If we can all agree that a just and equitable society is what we want to create for our future generations, all of our grandchildren, all of our mokopuna, then we do need to talk about tax because the looming hole in what we need to spend is clearly getting larger.
And there are two sides to that discussion. The first is: Where do we find the money we are clearly going to need in the future? The second, and equally as important, is: Can we trust the Government to spend it well?
If we do choose to talk about that “tax burden” then let’s talk about who it is that is experiencing that burden the most. The parents who struggle every day to feed and clothe their kids, pay the rent, and pay for electricity – the basics that so many of us in the “successful” category can afford to take for granted.
And before we head down that well-worn political path of “giving money back to hard-working Kiwis to spend as they want”, we need to acknowledge the unspoken assumption that someone on less than a living wage, often who has more than one job, is somehow not deemed to be a hard-working Kiwi. What they get back makes very little difference to what they can add to their supermarket trolley.
“Give the tax back” always provides the greatest benefit to those of us who need it least.

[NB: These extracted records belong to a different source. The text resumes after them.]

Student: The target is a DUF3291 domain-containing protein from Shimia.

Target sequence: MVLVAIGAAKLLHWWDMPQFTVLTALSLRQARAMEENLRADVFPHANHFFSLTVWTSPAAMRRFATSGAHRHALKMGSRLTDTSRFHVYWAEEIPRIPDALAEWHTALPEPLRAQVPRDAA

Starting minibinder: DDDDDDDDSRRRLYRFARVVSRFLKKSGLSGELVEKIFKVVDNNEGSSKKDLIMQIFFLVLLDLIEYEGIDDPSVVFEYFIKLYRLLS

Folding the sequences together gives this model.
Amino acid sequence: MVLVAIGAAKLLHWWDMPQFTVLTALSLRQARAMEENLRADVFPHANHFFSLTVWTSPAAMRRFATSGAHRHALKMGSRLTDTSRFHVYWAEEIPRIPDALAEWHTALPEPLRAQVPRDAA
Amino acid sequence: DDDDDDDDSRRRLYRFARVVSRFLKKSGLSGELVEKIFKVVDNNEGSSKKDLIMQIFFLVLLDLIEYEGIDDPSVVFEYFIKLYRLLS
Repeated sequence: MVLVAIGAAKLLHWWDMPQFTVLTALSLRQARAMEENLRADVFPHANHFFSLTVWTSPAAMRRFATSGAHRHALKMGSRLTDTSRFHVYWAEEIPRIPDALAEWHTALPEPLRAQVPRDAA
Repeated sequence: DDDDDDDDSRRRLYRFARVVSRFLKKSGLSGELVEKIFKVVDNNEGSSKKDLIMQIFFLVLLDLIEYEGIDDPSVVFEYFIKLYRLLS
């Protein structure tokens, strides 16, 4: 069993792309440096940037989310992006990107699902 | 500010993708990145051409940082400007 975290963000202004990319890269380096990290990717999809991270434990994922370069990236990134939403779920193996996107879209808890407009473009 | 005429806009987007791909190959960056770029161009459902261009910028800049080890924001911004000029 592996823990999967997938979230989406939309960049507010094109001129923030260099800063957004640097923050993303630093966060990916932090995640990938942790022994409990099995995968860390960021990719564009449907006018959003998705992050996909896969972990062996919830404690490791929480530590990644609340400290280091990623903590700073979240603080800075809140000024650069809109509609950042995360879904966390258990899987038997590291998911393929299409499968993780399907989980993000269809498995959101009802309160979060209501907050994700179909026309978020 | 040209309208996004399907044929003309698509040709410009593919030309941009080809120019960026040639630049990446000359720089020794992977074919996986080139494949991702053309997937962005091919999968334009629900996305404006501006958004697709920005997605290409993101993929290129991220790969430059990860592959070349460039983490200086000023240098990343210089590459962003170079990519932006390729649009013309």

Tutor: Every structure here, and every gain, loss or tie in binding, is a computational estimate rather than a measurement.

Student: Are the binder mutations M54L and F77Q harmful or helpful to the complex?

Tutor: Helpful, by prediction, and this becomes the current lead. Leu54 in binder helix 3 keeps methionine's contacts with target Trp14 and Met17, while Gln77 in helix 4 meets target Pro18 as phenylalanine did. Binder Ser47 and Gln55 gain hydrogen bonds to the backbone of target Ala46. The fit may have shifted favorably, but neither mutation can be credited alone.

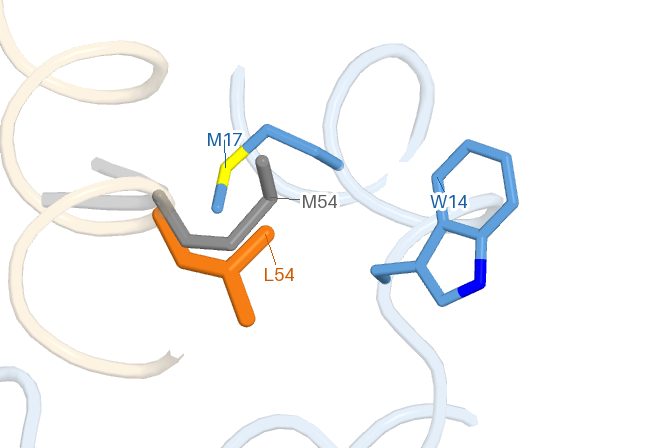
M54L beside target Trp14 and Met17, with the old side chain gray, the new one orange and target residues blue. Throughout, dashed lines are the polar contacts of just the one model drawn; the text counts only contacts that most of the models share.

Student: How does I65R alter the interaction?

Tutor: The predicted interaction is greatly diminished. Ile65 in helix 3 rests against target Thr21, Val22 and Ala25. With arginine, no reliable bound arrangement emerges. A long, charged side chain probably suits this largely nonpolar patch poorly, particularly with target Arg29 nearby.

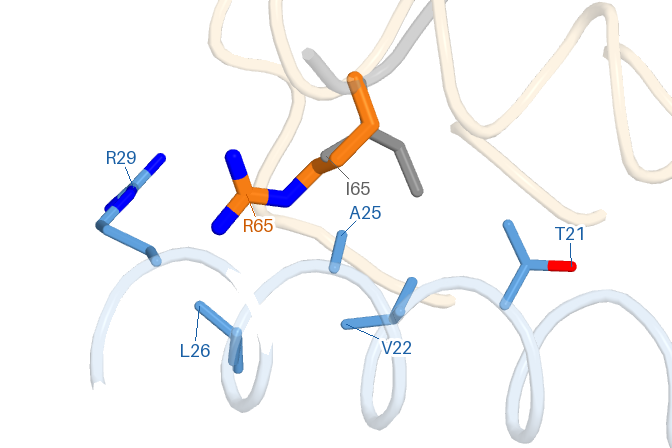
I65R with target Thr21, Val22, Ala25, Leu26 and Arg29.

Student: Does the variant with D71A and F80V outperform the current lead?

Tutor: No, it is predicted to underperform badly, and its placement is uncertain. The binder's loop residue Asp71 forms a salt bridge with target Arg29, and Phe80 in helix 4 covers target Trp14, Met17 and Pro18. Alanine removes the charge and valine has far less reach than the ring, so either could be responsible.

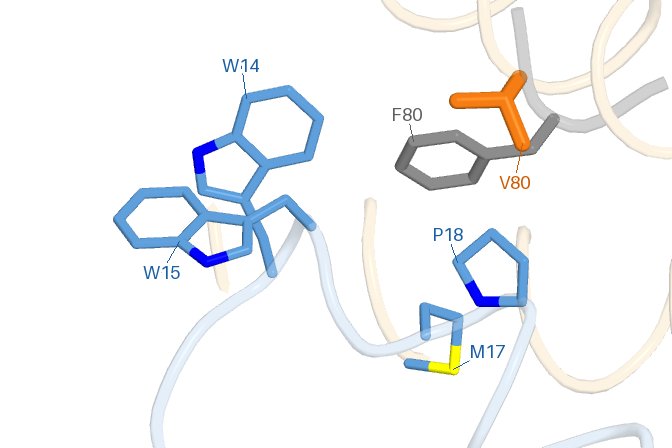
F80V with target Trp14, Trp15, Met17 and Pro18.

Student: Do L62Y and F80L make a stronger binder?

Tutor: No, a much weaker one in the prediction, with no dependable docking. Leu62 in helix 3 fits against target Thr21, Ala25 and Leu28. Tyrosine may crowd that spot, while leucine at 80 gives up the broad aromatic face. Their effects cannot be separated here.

An interesting statistic from the IRD website shows that GST makes up almost 30 per cent of the government’s tax take.
The OECD average is 20 per cent. Given that GST includes basic essentials, like food and electricity, surely lowering that is something we should talk about.
The discussion might be difficult, but the cost-of-living impact on those who can least afford it requires that we need to be having these discussions. If we are going to give tax back to all hard-working Kiwis, let’s make it a tax that includes lowering the cost of the essentials.
Yes to capital gains tax
I am a firm believer in a capital gains tax.
I have a friend, who Minister Parker would call rich. I prefer to call him successful, and he has taken that a step further. He capital gains taxes himself and then uses the money to fill the holes that government seems incapable of filling, at least with effective results.
I have personal experience of this as he funded a platform we have gifted to schools to fill the hole that inspires our Pasifika and Māori tamariki into believing that this thing called STEM, is in their DNA. The end result will be to guide our tamariki into those high-value jobs of the future – and pay tax.
There are many more “successful” people, like my friend, who voluntarily fill that multimillion-dollar hole in government spending every year.
The IRD report commissioned by Parker has created the divisions and drawn the lines in the sand that I suspect come as no surprise to him. He has highlighted one of those with his views on “unrealised capital gains”.
His argument that capital gains should be taxed before they are realised seems to fly in the face of the experience of so many businesses who had their unrealised assets destroyed during the Covid pandemic. Businesses that people had built up over decades were wiped out – not only the capital gains, everything went.
Whilst this might be an extreme example, it is a reality that needs to be part of any discussions that are had around a fairer and more equitable tax system.
The irony is that the minister had first-hand experience of this in his business days back in Dunedin when the unrealised assets of a number of businesses he was involved in disappeared when those businesses failed. There is no shame in that – Iike many business people, I too have faced that situation.
And like many other business people I know, I would be more than happy to pay tax on gains that have been actually realised.
More than happy – I would be proud. As long as I knew it was being spent well.